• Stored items
————

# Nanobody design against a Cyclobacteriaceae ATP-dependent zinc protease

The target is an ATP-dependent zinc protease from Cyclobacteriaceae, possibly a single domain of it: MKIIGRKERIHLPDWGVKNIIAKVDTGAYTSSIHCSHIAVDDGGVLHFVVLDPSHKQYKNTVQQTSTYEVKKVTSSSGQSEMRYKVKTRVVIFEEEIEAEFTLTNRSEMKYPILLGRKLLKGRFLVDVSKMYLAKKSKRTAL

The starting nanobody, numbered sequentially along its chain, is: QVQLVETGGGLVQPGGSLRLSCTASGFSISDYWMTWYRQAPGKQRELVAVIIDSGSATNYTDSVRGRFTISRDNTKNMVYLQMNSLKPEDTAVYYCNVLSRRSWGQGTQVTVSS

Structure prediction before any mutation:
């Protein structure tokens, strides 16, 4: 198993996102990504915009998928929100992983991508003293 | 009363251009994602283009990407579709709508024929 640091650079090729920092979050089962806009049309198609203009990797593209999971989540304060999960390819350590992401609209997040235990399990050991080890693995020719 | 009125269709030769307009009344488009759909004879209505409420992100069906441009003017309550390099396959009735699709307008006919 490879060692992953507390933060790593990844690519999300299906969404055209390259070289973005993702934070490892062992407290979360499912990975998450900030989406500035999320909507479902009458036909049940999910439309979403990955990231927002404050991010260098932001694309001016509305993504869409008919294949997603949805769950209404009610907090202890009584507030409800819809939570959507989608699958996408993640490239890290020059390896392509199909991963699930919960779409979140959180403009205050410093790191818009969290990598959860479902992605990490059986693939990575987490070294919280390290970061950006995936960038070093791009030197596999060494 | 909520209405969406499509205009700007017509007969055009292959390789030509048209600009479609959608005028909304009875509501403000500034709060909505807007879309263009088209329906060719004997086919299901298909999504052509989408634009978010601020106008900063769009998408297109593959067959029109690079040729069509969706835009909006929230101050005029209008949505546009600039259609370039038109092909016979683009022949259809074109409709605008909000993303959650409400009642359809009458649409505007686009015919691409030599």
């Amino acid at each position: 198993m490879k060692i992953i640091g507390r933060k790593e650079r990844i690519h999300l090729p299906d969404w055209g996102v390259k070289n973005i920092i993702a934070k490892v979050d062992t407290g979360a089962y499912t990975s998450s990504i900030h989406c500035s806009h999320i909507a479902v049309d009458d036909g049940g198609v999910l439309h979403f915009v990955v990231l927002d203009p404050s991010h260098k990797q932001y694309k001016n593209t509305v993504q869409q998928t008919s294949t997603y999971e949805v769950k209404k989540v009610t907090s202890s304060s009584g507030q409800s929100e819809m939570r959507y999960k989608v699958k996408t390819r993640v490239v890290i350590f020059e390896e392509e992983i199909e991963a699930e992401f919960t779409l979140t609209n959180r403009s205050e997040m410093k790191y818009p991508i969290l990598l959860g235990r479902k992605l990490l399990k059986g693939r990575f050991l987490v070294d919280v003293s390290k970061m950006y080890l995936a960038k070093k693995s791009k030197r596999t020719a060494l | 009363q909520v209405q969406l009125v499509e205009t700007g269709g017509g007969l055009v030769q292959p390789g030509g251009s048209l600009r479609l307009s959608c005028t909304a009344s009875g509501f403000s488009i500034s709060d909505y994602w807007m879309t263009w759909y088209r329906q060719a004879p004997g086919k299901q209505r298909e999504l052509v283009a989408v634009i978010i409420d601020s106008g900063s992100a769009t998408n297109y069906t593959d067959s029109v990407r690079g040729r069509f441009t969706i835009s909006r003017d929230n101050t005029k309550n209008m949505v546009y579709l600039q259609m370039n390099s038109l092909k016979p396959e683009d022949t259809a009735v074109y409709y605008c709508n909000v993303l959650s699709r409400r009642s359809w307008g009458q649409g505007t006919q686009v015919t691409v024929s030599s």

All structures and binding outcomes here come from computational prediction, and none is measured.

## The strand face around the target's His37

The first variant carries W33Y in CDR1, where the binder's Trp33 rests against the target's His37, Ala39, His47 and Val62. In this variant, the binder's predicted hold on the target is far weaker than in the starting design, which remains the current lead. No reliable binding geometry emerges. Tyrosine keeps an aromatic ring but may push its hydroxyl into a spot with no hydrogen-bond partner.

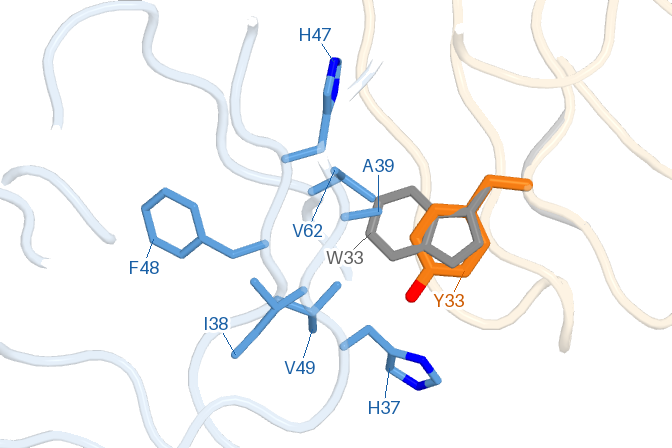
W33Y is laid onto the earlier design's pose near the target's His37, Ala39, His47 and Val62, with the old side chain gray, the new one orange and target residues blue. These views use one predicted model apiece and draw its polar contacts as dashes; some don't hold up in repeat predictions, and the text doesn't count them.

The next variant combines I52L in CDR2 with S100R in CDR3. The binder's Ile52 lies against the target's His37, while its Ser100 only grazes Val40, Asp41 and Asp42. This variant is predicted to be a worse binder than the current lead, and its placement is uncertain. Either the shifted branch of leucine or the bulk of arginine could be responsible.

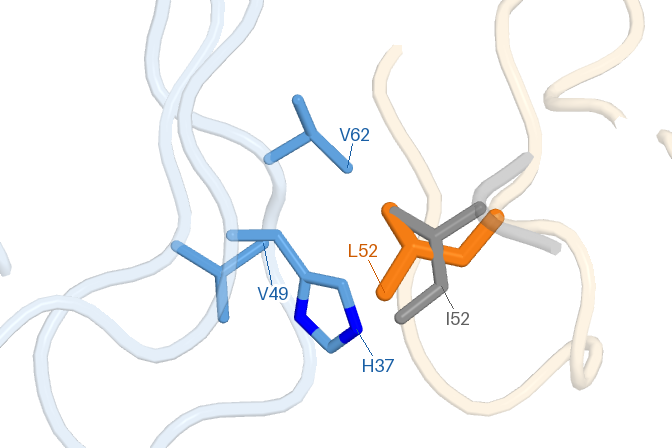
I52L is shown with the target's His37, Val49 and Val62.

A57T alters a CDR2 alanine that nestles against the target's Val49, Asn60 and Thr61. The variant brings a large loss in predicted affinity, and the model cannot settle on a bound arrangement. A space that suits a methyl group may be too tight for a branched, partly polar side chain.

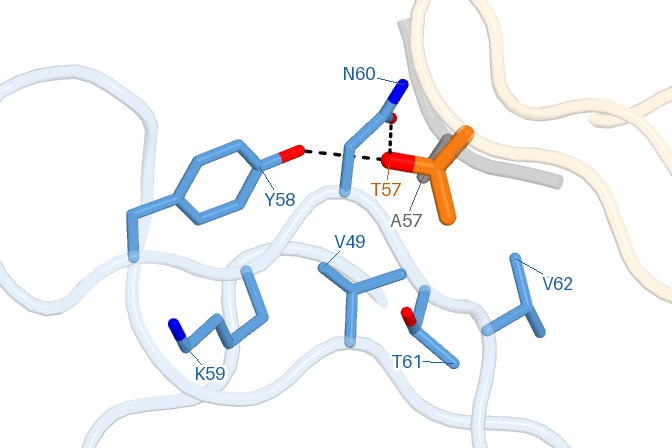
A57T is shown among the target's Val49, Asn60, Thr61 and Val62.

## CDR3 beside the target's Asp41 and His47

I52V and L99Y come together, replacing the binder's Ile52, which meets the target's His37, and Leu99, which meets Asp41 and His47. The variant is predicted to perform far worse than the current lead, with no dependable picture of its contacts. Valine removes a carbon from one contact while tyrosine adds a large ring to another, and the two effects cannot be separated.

————

• Exercise requirements
Make an exact copy of every entry above, minus the images.

• Written answer
# Nanobody design against a Cyclobacteriaceae ATP-dependent zinc protease

The target is an ATP-dependent zinc protease from Cyclobacteriaceae, possibly a single domain of it: MKIIGRKERIHLPDWGVKNIIAKVDTGAYTSSIHCSHIAVDDGGVLHFVVLDPSHKQYKNTVQQTSTYEVKKVTSSSGQSEMRYKVKTRVVIFEEEIEAEFTLTNRSEMKYPILLGRKLLKGRFLVDVSKMYLAKKSKRTAL

The starting nanobody, numbered sequentially along its chain, is: QVQLVETGGGLVQPGGSLRLSCTASGFSISDYWMTWYRQAPGKQRELVAVIIDSGSATNYTDSVRGRFTISRDNTKNMVYLQMNSLKPEDTAVYYCNVLSRRSWGQGTQVTVSS

Structure prediction before any mutation:
């Protein structure tokens, strides 16, 4: 198993996102990504915009998928929100992983991508003293 | 009363251009994602283009990407579709709508024929 640091650079090729920092979050089962806009049309198609203009990797593209999971989540304060999960390819350590992401609209997040235990399990050991080890693995020719 | 009125269709030769307009009344488009759909004879209505409420992100069906441009003017309550390099396959009735699709307008006919 490879060692992953507390933060790593990844690519999300299906969404055209390259070289973005993702934070490892062992407290979360499912990975998450900030989406500035999320909507479902009458036909049940999910439309979403990955990231927002404050991010260098932001694309001016509305993504869409008919294949997603949805769950209404009610907090202890009584507030409800819809939570959507989608699958996408993640490239890290020059390896392509199909991963699930919960779409979140959180403009205050410093790191818009969290990598959860479902992605990490059986693939990575987490070294919280390290970061950006995936960038070093791009030197596999060494 | 909520209405969406499509205009700007017509007969055009292959390789030509048209600009479609959608005028909304009875509501403000500034709060909505807007879309263009088209329906060719004997086919299901298909999504052509989408634009978010601020106008900063769009998408297109593959067959029109690079040729069509969706835009909006929230101050005029209008949505546009600039259609370039038109092909016979683009022949259809074109409709605008909000993303959650409400009642359809009458649409505007686009015919691409030599």
């Amino acid at each position: 198993m490879k060692i992953i640091g507390r933060k790593e650079r990844i690519h999300l090729p299906d969404w055209g996102v390259k070289n973005i920092i993702a934070k490892v979050d062992t407290g979360a089962y499912t990975s998450s990504i900030h989406c500035s806009h999320i909507a479902v049309d009458d036909g049940g198609v999910l439309h979403f915009v990955v990231l927002d203009p404050s991010h260098k990797q932001y694309k001016n593209t509305v993504q869409q998928t008919s294949t997603y999971e949805v769950k209404k989540v009610t907090s202890s304060s009584g507030q409800s929100e819809m939570r959507y999960k989608v699958k996408t390819r993640v490239v890290i350590f020059e390896e392509e992983i199909e991963a699930e992401f919960t779409l979140t609209n959180r403009s205050e997040m410093k790191y818009p991508i969290l990598l959860g235990r479902k992605l990490l399990k059986g693939r990575f050991l987490v070294d919280v003293s390290k970061m950006y080890l995936a960038k070093k693995s791009k030197r596999t020719a060494l | 009363q909520v209405q969406l009125v499509e205009t700007g269709g017509g007969l055009v030769q292959p390789g030509g251009s048209l600009r479609l307009s959608c005028t909304a009344s009875g509501f403000s488009i500034s709060d909505y994602w807007m879309t263009w759909y088209r329906q060719a004879p004997g086919k299901q209505r298909e999504l052509v283009a989408v634009i978010i409420d601020s106008g900063s992100a769009t998408n297109y069906t593959d067959s029109v990407r690079g040729r069509f441009t969706i835009s909006r003017d929230n101050t005029k309550n209008m949505v546009y579709l600039q259609m370039n390099s038109l092909k016979p396959e683009d022949t259809a009735v074109y409709y605008c709508n909000v993303l959650s699709r409400r009642s359809w307008g009458q649409g505007t006919q686009v015919t691409v024929s030599s």

All structures and binding outcomes here come from computational prediction, and none is measured.

## The strand face around the target's His37

The first variant carries W33Y in CDR1, where the binder's Trp33 rests against the target's His37, Ala39, His47 and Val62. In this variant, the binder's predicted hold on the target is far weaker than in the starting design, which remains the current lead. No reliable binding geometry emerges. Tyrosine keeps an aromatic ring but may push its hydroxyl into a spot with no hydrogen-bond partner.

W33Y is laid onto the earlier design's pose near the target's His37, Ala39, His47 and Val62, with the old side chain gray, the new one orange and target residues blue. These views use one predicted model apiece and draw its polar contacts as dashes; some don't hold up in repeat predictions, and the text doesn't count them.

The next variant combines I52L in CDR2 with S100R in CDR3. The binder's Ile52 lies against the target's His37, while its Ser100 only grazes Val40, Asp41 and Asp42. This variant is predicted to be a worse binder than the current lead, and its placement is uncertain. Either the shifted branch of leucine or the bulk of arginine could be responsible.

I52L is shown with the target's His37, Val49 and Val62.

A57T alters a CDR2 alanine that nestles against the target's Val49, Asn60 and Thr61. The variant brings a large loss in predicted affinity, and the model cannot settle on a bound arrangement. A space that suits a methyl group may be too tight for a branched, partly polar side chain.

A57T is shown among the target's Val49, Asn60, Thr61 and Val62.

## CDR3 beside the target's Asp41 and His47

I52V and L99Y come together, replacing the binder's Ile52, which meets the target's His37, and Leu99, which meets Asp41 and His47. The variant is predicted to perform far worse than the current lead, with no dependable picture of its contacts. Valine removes a carbon from one contact while tyrosine adds a large ring to another, and the two effects cannot be separated.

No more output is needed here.